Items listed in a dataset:

########################################

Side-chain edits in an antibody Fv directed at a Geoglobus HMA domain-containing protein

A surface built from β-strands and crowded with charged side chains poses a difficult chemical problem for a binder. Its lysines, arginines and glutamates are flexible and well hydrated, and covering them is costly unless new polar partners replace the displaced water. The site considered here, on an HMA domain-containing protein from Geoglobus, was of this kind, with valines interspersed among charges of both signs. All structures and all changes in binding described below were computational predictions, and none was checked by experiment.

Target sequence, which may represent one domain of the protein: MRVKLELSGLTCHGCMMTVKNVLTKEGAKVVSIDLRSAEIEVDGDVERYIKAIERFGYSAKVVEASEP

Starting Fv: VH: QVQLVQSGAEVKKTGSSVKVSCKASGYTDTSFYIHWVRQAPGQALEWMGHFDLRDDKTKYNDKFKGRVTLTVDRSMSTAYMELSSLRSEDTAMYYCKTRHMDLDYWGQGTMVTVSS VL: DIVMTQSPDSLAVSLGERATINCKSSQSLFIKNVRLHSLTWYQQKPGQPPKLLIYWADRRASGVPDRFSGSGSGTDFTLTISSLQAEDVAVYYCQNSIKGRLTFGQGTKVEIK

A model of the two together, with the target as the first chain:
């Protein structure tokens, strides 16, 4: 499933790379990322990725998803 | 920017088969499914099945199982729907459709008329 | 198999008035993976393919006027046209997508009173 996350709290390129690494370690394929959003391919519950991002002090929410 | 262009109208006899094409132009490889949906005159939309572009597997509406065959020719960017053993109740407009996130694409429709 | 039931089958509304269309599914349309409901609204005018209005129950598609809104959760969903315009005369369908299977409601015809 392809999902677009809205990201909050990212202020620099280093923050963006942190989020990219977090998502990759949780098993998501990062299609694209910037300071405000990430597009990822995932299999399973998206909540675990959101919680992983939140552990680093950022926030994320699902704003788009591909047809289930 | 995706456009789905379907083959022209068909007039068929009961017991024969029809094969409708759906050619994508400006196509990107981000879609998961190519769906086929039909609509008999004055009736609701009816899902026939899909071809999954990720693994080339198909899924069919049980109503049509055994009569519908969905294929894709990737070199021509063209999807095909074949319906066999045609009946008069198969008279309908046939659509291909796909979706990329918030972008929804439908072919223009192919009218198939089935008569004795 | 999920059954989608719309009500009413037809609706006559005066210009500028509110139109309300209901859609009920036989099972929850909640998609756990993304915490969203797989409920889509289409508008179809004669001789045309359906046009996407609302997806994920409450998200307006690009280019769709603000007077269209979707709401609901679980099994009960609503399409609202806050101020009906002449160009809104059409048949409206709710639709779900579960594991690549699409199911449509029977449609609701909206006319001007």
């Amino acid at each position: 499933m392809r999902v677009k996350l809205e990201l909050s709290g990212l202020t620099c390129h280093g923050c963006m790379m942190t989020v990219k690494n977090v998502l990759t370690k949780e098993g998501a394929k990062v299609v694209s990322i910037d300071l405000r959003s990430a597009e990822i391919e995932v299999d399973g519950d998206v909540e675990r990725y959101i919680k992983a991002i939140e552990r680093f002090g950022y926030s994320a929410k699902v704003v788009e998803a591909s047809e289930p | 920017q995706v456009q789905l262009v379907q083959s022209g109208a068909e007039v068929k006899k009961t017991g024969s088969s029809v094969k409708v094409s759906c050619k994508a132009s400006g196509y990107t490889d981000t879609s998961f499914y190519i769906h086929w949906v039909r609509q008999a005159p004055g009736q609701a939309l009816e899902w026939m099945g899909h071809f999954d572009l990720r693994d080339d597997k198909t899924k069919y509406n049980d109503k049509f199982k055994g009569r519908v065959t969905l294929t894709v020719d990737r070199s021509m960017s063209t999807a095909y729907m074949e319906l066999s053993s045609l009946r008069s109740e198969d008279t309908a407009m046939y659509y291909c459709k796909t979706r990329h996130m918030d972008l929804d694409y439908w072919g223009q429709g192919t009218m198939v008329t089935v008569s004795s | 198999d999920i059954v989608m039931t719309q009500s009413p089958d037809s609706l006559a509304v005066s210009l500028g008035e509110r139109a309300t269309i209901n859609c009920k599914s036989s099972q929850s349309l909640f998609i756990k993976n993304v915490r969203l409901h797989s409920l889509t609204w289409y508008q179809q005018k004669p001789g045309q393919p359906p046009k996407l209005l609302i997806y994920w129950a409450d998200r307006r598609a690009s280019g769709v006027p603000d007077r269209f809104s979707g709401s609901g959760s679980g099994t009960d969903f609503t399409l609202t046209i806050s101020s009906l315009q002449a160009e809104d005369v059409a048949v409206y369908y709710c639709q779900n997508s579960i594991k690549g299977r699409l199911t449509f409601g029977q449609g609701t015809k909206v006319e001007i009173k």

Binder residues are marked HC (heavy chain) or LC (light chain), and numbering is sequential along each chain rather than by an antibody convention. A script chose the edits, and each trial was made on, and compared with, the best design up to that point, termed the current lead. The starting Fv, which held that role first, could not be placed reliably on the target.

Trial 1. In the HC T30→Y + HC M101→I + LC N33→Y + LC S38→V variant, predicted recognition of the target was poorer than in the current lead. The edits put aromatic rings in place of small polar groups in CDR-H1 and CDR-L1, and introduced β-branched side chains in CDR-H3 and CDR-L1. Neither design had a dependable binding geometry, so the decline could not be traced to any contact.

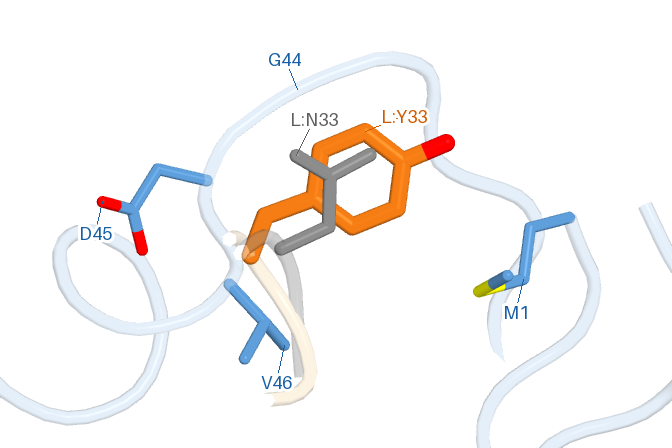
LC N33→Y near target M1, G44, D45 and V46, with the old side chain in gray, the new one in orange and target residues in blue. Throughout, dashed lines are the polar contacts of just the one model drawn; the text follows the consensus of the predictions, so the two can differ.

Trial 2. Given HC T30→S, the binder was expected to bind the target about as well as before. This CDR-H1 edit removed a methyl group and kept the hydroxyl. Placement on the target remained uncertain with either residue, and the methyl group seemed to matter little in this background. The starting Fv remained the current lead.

########################################

In the entries above, find the line holding "Target sequence, which" and the line holding "A model of the", then retype exactly those two lines and every line between them, and nothing else.

Target sequence, which may represent one domain of the protein: MRVKLELSGLTCHGCMMTVKNVLTKEGAKVVSIDLRSAEIEVDGDVERYIKAIERFGYSAKVVEASEP

Starting Fv: VH: QVQLVQSGAEVKKTGSSVKVSCKASGYTDTSFYIHWVRQAPGQALEWMGHFDLRDDKTKYNDKFKGRVTLTVDRSMSTAYMELSSLRSEDTAMYYCKTRHMDLDYWGQGTMVTVSS VL: DIVMTQSPDSLAVSLGERATINCKSSQSLFIKNVRLHSLTWYQQKPGQPPKLLIYWADRRASGVPDRFSGSGSGTDFTLTISSLQAEDVAVYYCQNSIKGRLTFGQGTKVEIK

A model of the two together, with the target as the first chain:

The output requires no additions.